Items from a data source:
= Beginning of Section =

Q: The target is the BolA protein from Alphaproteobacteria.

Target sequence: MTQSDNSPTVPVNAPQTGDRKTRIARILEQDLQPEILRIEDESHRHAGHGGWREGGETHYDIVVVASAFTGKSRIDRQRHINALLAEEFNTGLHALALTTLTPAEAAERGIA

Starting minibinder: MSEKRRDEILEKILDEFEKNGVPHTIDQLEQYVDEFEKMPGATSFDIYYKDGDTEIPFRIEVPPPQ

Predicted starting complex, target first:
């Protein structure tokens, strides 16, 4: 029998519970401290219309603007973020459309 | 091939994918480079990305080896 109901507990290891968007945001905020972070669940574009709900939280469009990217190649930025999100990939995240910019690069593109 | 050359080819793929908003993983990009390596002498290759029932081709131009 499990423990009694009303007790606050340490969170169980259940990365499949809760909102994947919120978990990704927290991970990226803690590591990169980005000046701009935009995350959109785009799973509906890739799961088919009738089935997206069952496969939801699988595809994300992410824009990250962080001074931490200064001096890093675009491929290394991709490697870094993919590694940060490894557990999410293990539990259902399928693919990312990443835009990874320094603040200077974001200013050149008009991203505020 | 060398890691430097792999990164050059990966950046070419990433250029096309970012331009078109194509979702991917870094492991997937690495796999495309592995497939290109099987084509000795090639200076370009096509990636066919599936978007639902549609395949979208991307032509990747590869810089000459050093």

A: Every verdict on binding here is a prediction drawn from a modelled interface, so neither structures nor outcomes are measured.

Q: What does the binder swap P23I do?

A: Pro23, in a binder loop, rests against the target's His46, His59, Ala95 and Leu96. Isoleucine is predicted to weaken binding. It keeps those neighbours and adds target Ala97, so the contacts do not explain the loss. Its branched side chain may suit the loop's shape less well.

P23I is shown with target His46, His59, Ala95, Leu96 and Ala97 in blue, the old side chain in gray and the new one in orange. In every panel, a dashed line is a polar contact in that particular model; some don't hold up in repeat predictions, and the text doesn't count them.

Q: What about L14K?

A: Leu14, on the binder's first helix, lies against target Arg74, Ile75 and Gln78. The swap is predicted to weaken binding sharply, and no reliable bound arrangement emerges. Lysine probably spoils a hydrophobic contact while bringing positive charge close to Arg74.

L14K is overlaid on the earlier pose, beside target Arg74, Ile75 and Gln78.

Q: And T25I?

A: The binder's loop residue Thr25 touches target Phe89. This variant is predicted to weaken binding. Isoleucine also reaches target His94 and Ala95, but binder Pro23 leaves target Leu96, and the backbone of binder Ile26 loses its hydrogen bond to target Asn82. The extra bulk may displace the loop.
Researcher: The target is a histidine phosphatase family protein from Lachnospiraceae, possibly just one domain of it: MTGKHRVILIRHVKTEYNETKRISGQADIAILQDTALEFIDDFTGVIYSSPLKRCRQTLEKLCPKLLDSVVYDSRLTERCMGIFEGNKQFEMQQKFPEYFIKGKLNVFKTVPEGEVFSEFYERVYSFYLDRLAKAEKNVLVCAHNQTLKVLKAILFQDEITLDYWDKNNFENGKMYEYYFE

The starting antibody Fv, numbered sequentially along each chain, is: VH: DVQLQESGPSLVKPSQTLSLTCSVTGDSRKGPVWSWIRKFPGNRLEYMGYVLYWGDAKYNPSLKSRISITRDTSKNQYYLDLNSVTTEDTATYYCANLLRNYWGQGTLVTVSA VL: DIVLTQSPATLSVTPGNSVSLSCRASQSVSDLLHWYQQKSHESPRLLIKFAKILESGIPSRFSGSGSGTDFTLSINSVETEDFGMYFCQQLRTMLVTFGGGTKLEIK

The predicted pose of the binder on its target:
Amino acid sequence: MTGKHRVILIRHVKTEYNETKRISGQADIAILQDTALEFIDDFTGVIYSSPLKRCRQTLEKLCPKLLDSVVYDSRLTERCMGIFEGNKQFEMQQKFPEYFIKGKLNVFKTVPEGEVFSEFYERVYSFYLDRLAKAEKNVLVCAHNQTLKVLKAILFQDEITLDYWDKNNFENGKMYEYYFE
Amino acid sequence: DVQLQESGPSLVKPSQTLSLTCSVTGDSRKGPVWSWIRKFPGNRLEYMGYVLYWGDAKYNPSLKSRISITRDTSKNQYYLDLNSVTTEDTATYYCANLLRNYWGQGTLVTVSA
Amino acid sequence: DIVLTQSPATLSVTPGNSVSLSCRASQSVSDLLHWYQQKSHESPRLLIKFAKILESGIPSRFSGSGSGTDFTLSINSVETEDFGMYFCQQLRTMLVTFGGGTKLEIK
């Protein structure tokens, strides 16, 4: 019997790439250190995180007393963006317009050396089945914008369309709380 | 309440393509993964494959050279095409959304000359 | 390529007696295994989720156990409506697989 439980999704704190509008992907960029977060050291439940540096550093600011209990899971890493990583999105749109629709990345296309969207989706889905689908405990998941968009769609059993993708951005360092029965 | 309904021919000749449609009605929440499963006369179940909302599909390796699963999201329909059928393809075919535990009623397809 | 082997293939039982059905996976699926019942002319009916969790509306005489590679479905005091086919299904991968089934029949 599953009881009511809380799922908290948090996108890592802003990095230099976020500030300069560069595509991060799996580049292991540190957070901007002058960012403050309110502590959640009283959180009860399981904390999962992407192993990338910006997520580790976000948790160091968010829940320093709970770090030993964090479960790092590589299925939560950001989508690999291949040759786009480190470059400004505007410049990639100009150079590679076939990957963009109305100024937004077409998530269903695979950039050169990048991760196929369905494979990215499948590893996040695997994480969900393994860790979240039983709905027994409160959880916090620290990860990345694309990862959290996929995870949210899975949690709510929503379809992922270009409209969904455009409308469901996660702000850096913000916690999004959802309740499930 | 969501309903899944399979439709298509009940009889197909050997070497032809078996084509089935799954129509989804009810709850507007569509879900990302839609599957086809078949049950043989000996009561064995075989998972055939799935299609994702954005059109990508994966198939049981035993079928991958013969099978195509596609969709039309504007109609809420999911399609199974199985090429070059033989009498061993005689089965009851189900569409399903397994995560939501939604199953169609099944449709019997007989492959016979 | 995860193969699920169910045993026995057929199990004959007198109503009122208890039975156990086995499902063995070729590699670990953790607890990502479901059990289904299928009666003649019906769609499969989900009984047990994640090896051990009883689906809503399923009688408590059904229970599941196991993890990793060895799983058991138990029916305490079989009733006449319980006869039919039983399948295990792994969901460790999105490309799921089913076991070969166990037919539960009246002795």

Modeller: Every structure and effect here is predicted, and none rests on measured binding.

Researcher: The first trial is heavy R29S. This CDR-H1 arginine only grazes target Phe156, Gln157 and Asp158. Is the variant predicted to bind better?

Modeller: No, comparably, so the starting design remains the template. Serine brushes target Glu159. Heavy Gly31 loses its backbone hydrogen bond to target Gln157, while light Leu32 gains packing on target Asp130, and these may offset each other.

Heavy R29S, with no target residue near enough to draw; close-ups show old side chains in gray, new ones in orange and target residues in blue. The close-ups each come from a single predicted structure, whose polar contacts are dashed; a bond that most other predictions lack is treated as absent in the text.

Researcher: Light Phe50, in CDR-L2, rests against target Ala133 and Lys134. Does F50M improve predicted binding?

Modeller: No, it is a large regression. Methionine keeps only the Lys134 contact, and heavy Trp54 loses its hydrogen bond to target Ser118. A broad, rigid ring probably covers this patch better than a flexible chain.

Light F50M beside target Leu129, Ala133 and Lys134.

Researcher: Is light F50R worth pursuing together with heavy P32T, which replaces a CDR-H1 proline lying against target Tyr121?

= End of Section =

Could you reproduce, exactly, every line above from the line with "Q: What does the binder swap P23I do?" to the line with "Q: What about L14K?", and no other line? Both ends count.

Q: What does the binder swap P23I do?

A: Pro23, in a binder loop, rests against the target's His46, His59, Ala95 and Leu96. Isoleucine is predicted to weaken binding. It keeps those neighbours and adds target Ala97, so the contacts do not explain the loss. Its branched side chain may suit the loop's shape less well.

P23I is shown with target His46, His59, Ala95, Leu96 and Ala97 in blue, the old side chain in gray and the new one in orange. In every panel, a dashed line is a polar contact in that particular model; some don't hold up in repeat predictions, and the text doesn't count them.

Q: What about L14K?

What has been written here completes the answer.